Was sind Zauberpilze überhaupt?
Der Begriff Zauberpilze –ausgesuchte Magic Mushroom Produkte findet man hier – umfasst eine Gattung von derzeit 186 bekannten Pilzen, deren Gemeinsamkeit Psilocybin ist. Wird das Indolalkaloid aus der Gruppe der Tryptamine verstoffwechselt, wandelt es sich in das psychoaktive Psilocin um, was eine Ereigniskette von Reaktionen im mentalen Erleben in Gang setzt. Die Funktion von Psilocybin für den Pilz könnte in einem Schutz vor Fressfeinden liegen, aber auch für die Mykorrhiza benötigt werden.
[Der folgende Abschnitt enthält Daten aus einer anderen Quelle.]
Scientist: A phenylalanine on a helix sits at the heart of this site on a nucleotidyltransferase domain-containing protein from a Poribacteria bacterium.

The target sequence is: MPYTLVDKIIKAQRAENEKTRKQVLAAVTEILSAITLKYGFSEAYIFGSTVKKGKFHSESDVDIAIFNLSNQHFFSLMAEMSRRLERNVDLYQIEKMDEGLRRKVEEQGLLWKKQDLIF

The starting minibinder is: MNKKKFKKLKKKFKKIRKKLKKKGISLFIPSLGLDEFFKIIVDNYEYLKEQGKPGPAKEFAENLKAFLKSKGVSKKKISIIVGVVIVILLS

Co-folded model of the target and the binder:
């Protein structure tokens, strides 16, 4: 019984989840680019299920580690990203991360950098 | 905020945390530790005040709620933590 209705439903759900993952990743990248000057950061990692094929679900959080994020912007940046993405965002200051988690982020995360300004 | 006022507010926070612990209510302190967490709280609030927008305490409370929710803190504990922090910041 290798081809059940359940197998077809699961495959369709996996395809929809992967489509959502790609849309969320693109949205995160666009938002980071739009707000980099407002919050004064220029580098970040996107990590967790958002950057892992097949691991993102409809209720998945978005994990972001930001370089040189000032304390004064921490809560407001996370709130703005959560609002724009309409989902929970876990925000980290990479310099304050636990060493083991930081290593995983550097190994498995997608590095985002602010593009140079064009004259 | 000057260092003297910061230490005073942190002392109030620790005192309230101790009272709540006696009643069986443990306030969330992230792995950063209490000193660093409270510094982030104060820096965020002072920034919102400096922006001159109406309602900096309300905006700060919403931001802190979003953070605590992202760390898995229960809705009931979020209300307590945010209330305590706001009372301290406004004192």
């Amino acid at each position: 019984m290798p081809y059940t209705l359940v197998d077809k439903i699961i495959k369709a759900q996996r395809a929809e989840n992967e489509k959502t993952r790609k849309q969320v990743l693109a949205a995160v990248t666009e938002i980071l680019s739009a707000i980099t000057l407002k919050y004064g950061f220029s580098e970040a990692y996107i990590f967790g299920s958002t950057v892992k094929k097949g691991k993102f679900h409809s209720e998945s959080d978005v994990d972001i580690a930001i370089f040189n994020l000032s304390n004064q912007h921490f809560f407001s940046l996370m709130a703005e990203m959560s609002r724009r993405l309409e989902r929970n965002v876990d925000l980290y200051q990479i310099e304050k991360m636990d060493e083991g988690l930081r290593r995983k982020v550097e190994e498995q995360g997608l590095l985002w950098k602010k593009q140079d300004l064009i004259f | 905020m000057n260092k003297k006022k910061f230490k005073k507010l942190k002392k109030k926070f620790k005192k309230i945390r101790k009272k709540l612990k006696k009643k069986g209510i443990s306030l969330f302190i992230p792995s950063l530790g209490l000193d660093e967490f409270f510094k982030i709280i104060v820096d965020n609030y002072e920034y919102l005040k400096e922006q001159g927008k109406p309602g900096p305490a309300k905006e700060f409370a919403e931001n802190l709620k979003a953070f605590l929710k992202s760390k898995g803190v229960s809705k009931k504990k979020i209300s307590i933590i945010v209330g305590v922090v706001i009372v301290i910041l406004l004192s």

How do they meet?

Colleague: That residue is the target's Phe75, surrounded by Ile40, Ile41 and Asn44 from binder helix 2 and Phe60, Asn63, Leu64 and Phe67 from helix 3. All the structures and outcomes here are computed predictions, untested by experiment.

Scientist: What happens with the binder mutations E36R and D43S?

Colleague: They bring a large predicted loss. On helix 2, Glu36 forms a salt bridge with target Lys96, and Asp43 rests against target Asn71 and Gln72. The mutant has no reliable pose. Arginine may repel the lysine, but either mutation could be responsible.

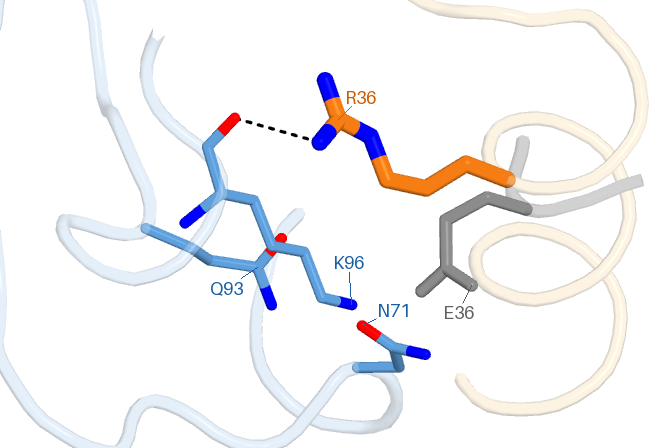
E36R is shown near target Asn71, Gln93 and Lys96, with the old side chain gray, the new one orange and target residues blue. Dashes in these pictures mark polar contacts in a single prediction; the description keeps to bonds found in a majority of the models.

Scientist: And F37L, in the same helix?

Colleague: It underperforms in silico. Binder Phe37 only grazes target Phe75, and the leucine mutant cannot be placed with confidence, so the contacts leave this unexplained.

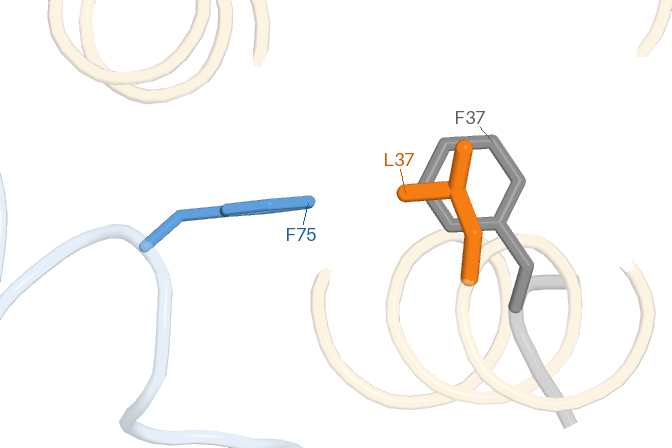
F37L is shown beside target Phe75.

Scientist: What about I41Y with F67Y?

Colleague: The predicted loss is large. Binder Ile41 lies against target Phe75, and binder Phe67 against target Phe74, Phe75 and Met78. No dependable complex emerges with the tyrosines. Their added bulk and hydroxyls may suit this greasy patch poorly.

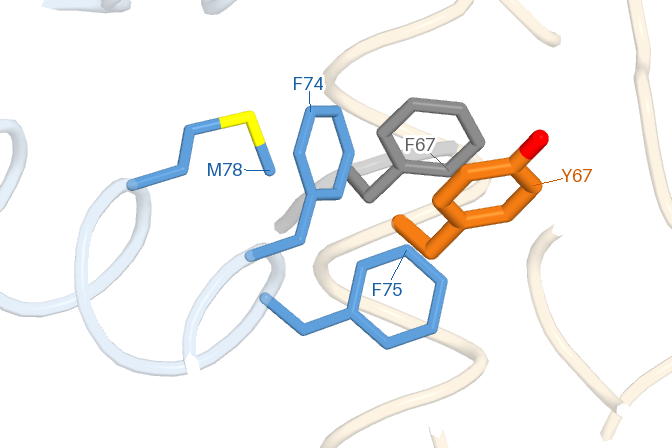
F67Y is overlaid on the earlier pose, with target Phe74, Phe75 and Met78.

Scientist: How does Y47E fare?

Mit ihr stellt der Pilz eine Symbiose mit dem Feinwurzelsystem von Pflanzen her, um im Gegenzug für Nährsalze und Wasser mit Glucose versorgt zu werden.
Von der Höhlenkunst zu Woodstock
Dass Zauberpilze bereits in archaischen Zeiten rege genutzt wurden, einen tiefen emotionalen Eindruck hinterließen und die Menschen zu künstlerischer Betätigung inspirierten, ist im historischen Quellenschatz verbürgt. So finden sich Zauberpilze als Leitmotive in zahlreichen Höhlenmalereien und Felsskulpturen. Stanislav Grof verweist in seinem Werk „Der Weg des Psychonauten“ auf ihren Einsatz in spirituellen Sitzungen und in der Weissagerei in fast allen Religionen dieser Welt. Eine Hochburg der Anwendung stellt Mittelamerika dar. Die Kontaktnahme mit den Indigenen gehörte im Zuge der 68er-Revolution zum Programm einer Wallfahrt von Alternativen, um im Zuge einer weit verbreiteten gesellschaftlichen Aufbruchstimmung aus den überkommen erschienenen Strukturen ihrer restaurativen Heimatländer auszubrechen.
In diesen war der Konservativismus als Stabilitätsverheißung nach den apokalyptischen Erschütterungen des Zweiten Weltkriegs fest verankert. Neben Haschisch und LSD waren Zauberpilze ein Symbol der antiautoritären Gegenbewegung.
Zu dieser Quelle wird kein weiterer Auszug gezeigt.